The Massachusetts Institute of Technology is one of higher education's great leaders in the field of science and technology. While it is well known around the world it, regrettably, is not household knowledge across this country. And its magazine is even a greater unknown. Lest I become known as an egghead in an environment that thinks unkindly toward such great thinkers, the December issue of the magazine is the first one I have ever read. As an aside, I have missed a great deal by not reading it on a regular basis.

What attracted me to "Technology Review" was its cover. It screamed out in large headline type, "The Best Option For Nuclear Waste, We Don't Know How To Store It Forever. Let's Leave The Solution To A Generation That Will."

Under the headline, "A New Vision For Nuclear Waste," science -- remember this science is the real thing -- has determined that at this time our country is unable and incapable of coming up with the right answer about what to do with the high-level nuclear waste that is piling up at nuclear power plants across the country. But those who study this stuff each and every day believe that the next generation or the next will have that ability, will have that capability to safely and responsibly deal with the waste issue.

So what to do with all that deadly stuff now? Science already has an answer. It is an answer mostly ignored by the Bush administration and its friends in the power industry but it is safe, secure and, most importantly, sane.

The article states the case that, "Yucca is already on tenuous ground; in July a federal appeals court said that to open the mountain burial site, the government would have to show that it could contain the waste for hundreds of thousands of years. Extensive scientific analyses by the Energy Department show that it cannot."

So rather than continue on a collision course with science, the article proposes that dry cask storage be used. Heard that one before? While the kind of casks the Energy Department wants to use for the deep geologic storage in Yucca Mountain will not hold for the hundreds and thousands of years required, scientists are certain that they will be good for at least 100 years. It is during that time that science of the 21st century can come up with a proper, safe and sane long-term solution, the article concludes.

So there you have it. I implore every Nevadan to get a copy of December's "Technology Review" -- find it at www.technologyreview.com and read it for yourselves so you will be well-armed when those who want you to give up and give in come a calling. I would also ask each and every mother and father in this state to demand that our governor, our congressman who-would-be-governor, our president and anyone else who thinks that Yucca Mountain is good for Nevada, read this article.
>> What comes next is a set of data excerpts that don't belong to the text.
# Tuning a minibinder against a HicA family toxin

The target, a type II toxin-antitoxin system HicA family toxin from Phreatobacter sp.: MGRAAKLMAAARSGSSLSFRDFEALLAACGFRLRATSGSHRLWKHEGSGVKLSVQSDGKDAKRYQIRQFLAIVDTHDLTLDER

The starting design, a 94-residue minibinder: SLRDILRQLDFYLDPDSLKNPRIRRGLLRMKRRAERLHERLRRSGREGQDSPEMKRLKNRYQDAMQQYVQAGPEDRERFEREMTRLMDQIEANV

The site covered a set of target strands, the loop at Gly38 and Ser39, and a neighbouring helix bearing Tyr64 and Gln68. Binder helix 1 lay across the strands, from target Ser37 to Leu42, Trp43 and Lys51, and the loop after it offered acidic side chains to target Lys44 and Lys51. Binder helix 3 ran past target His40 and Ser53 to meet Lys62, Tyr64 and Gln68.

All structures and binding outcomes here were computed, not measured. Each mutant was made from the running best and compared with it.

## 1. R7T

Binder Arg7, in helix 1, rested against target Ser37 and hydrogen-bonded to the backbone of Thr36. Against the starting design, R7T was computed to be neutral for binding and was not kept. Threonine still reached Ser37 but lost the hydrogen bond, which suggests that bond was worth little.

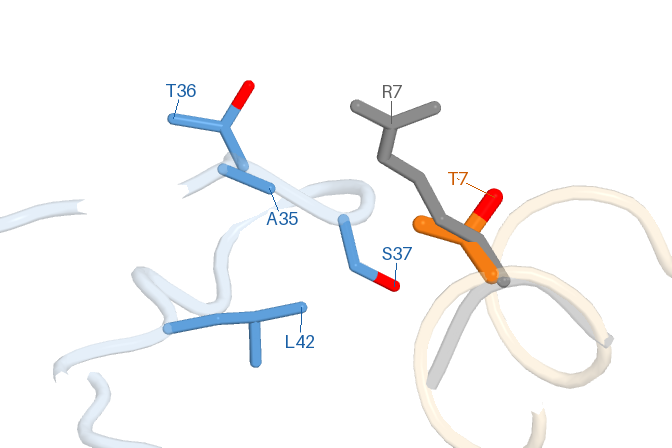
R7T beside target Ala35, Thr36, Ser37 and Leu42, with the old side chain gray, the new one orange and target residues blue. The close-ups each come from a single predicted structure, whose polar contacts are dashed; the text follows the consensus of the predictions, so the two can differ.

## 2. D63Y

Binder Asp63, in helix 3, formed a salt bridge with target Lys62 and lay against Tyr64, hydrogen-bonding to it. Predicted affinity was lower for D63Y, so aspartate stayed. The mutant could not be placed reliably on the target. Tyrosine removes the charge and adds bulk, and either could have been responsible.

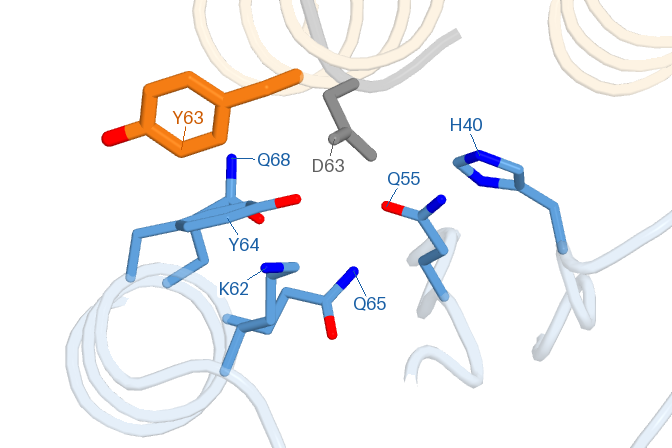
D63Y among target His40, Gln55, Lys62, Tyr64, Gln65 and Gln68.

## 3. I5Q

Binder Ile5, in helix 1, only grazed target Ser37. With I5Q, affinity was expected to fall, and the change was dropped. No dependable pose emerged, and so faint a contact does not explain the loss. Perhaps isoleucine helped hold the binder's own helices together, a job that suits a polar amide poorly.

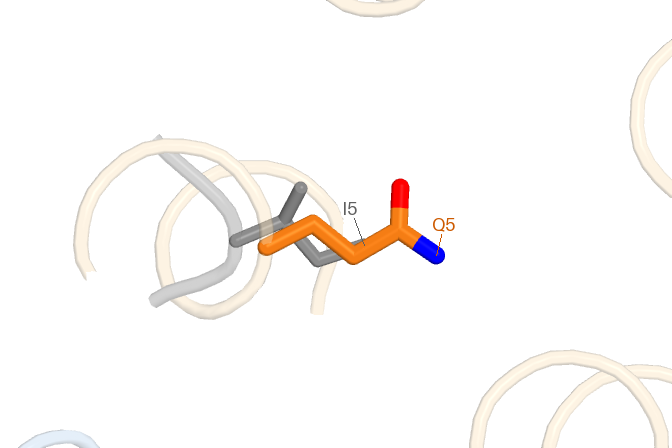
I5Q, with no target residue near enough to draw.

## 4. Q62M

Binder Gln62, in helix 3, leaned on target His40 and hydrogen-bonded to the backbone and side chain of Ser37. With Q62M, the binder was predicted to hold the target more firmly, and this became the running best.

There is no way that a person can read what the folks at MIT think and know and still have faith in the bad science, bad policy and bad idea that George W. Bush thinks is good for America.

For those who demand it, this can still be about faith. But it has to be about faith in good and proper science and not a blind faith in the charlatans who practice politics for the profit of others at the expense of those of us who are dangerously close to losing our own faith. And that would be our faith in leaders who we want to believe give a darn about what happens to us.